## [YOUR OBJECTIVE]
Copy every line of the records below that holds the word "does".

= Beginning of Section =

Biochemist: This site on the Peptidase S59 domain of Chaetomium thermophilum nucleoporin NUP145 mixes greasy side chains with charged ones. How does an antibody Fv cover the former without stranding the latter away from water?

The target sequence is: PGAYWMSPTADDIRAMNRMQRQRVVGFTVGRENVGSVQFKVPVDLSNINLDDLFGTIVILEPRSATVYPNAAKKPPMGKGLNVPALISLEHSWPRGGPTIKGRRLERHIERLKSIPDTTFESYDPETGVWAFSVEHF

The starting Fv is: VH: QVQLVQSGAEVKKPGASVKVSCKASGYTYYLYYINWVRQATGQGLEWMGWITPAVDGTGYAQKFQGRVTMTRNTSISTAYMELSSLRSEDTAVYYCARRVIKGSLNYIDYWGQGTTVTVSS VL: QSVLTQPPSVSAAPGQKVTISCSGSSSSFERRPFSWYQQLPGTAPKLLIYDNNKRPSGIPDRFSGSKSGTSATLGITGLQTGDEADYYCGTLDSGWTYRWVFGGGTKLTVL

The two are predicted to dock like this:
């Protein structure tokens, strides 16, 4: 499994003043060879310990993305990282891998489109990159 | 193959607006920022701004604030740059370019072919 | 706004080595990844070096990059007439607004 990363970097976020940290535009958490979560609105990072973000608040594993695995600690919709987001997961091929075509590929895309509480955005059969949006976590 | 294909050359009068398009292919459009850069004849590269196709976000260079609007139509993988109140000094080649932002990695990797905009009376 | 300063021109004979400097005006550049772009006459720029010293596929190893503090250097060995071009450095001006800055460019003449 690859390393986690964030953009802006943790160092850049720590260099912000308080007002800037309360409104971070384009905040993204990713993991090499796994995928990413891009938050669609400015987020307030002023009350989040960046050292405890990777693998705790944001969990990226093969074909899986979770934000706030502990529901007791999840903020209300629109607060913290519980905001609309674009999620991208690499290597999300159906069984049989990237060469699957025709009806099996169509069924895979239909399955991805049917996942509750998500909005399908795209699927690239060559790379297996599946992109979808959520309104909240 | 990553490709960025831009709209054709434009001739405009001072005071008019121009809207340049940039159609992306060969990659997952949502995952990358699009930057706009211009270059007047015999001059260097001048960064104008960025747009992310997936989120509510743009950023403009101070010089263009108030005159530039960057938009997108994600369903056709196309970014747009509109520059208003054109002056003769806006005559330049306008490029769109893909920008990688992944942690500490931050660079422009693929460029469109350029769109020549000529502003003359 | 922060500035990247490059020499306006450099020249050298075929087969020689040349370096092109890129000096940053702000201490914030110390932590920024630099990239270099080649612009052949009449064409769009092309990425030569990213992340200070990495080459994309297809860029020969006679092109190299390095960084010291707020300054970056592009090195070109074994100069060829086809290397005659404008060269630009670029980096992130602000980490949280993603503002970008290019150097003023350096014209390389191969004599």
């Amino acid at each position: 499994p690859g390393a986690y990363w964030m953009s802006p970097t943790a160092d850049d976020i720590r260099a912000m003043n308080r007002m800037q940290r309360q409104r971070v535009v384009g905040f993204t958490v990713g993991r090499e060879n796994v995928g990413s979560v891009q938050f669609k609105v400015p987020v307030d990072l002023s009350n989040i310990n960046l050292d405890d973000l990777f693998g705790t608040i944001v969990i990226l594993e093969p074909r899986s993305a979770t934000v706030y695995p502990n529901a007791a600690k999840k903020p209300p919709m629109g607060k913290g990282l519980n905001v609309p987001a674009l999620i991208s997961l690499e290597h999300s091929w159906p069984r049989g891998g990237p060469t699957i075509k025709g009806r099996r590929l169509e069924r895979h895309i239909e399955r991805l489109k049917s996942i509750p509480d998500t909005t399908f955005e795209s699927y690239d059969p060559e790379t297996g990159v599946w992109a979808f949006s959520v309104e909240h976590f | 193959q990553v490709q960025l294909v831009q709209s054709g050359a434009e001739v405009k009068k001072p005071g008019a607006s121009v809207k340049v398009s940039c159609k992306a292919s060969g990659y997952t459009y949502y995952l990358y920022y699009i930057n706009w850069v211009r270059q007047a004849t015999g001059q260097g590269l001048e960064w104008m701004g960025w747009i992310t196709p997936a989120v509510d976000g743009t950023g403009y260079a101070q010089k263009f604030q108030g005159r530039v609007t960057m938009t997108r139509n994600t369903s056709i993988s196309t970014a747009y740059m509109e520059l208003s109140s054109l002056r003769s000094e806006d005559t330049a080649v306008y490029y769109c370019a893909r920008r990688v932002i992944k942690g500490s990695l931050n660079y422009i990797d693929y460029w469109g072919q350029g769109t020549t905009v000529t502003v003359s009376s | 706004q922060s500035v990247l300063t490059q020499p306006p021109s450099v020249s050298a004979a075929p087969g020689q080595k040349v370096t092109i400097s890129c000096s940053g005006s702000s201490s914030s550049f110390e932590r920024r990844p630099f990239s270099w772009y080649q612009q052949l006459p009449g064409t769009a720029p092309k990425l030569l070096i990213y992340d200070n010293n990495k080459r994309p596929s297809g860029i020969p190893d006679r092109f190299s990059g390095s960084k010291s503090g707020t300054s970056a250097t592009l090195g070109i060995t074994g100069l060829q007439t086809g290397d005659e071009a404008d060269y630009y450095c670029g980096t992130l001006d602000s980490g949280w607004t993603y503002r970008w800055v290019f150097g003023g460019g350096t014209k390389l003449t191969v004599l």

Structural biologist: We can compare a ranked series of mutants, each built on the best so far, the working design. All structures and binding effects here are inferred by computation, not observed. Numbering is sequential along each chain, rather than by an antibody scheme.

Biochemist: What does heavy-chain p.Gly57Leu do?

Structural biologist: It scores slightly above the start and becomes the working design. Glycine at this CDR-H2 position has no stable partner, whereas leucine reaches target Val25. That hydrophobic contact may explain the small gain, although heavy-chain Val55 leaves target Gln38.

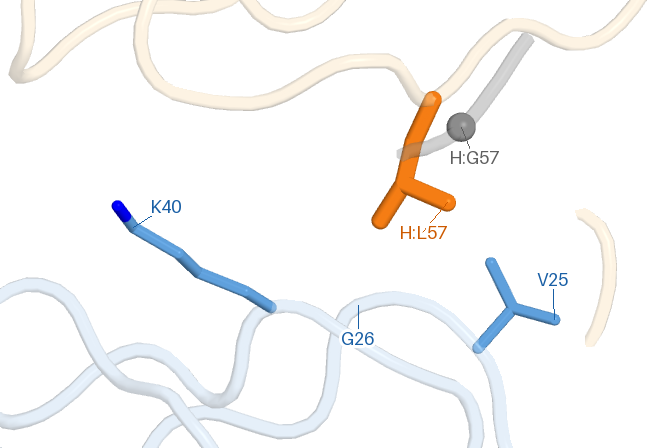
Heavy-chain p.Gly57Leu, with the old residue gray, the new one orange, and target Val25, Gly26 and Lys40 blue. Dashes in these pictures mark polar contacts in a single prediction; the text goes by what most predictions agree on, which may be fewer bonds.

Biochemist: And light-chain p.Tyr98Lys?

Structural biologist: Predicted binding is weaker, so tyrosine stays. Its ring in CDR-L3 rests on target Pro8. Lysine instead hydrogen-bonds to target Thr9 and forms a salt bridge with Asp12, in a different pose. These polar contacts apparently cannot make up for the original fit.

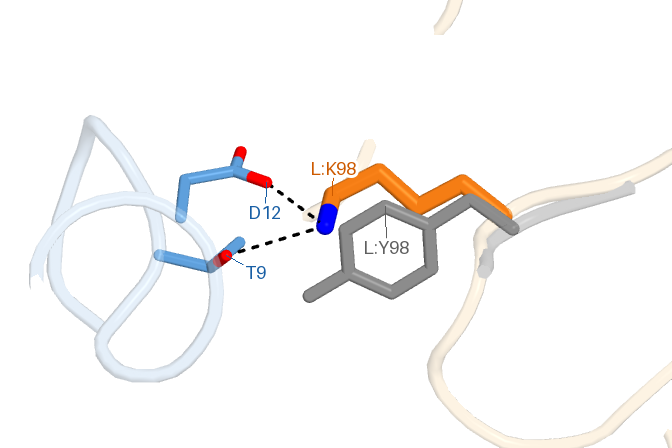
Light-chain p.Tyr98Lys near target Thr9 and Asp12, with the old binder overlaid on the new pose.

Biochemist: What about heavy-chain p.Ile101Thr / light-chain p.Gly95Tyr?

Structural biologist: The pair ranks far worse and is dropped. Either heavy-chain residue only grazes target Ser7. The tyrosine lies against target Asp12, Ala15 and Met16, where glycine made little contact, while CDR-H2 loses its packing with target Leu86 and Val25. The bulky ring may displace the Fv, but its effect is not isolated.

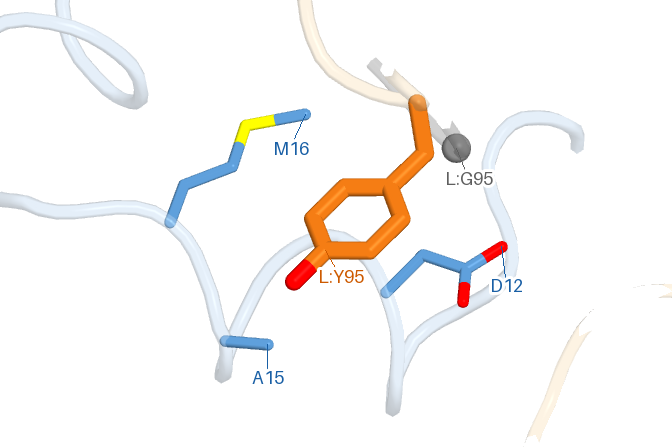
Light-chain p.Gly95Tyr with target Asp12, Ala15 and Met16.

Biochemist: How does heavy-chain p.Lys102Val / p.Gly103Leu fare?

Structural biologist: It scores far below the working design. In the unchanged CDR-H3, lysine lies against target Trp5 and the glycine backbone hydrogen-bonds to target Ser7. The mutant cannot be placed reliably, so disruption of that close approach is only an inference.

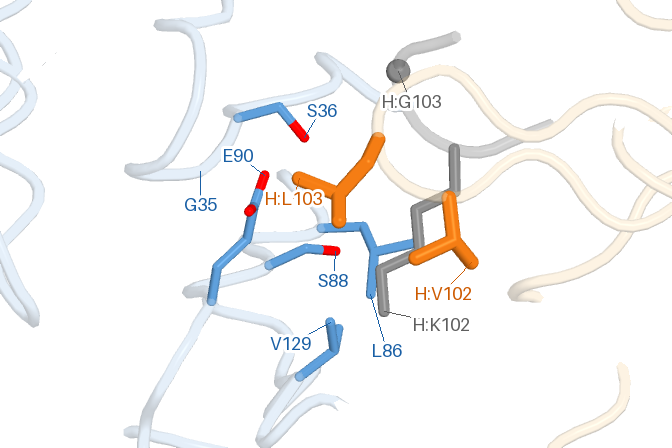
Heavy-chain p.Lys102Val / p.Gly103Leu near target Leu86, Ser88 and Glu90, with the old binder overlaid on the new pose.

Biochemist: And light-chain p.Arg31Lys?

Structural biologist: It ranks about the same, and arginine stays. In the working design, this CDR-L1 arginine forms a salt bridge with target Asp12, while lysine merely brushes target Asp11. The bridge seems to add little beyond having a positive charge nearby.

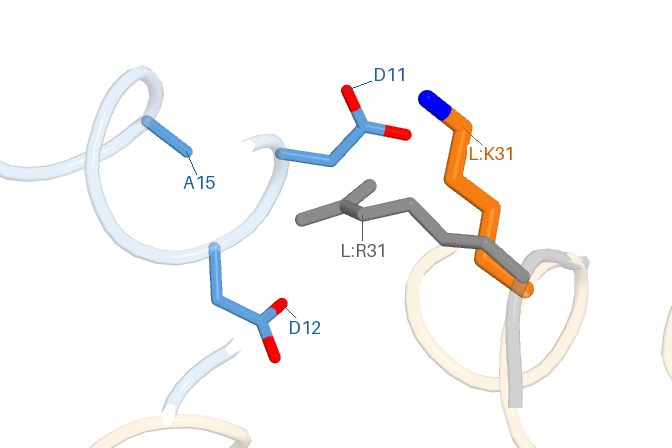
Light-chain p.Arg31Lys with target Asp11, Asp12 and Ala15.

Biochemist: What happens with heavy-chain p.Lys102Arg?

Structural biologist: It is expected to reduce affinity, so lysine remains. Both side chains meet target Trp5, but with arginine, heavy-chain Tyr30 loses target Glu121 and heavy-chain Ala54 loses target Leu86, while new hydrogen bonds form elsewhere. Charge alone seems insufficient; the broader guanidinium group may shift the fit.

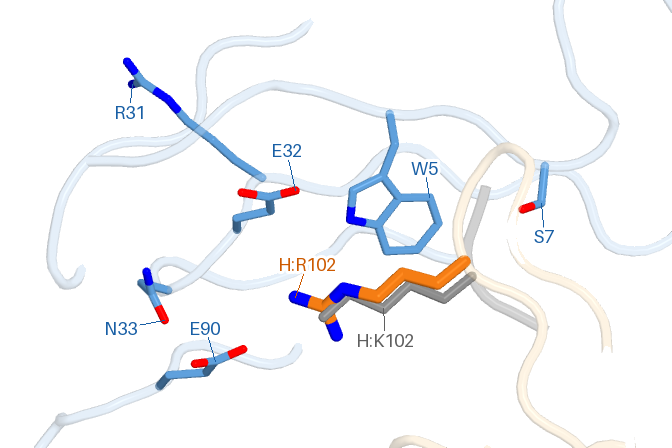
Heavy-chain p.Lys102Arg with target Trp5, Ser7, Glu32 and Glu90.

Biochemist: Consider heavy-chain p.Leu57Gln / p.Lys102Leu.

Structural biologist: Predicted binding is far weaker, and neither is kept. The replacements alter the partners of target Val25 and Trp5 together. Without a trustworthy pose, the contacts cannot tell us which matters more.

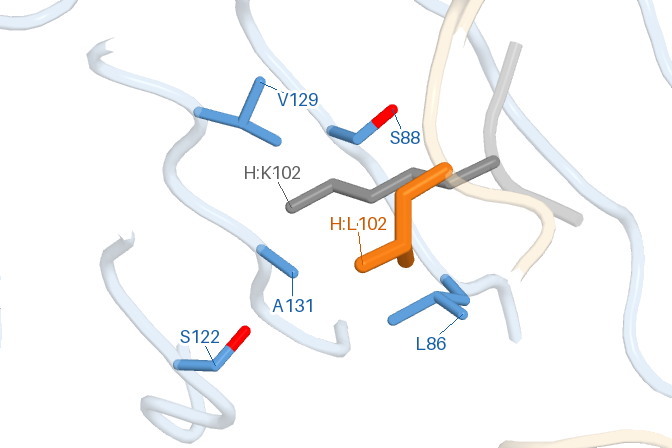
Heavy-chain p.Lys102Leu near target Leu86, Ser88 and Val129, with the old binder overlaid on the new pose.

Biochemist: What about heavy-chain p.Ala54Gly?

= End of Section =

## [EXPECTED ANSWER]
Biochemist: This site on the Peptidase S59 domain of Chaetomium thermophilum nucleoporin NUP145 mixes greasy side chains with charged ones. How does an antibody Fv cover the former without stranding the latter away from water?
Biochemist: What does heavy-chain p.Gly57Leu do?
Biochemist: How does heavy-chain p.Lys102Val / p.Gly103Leu fare?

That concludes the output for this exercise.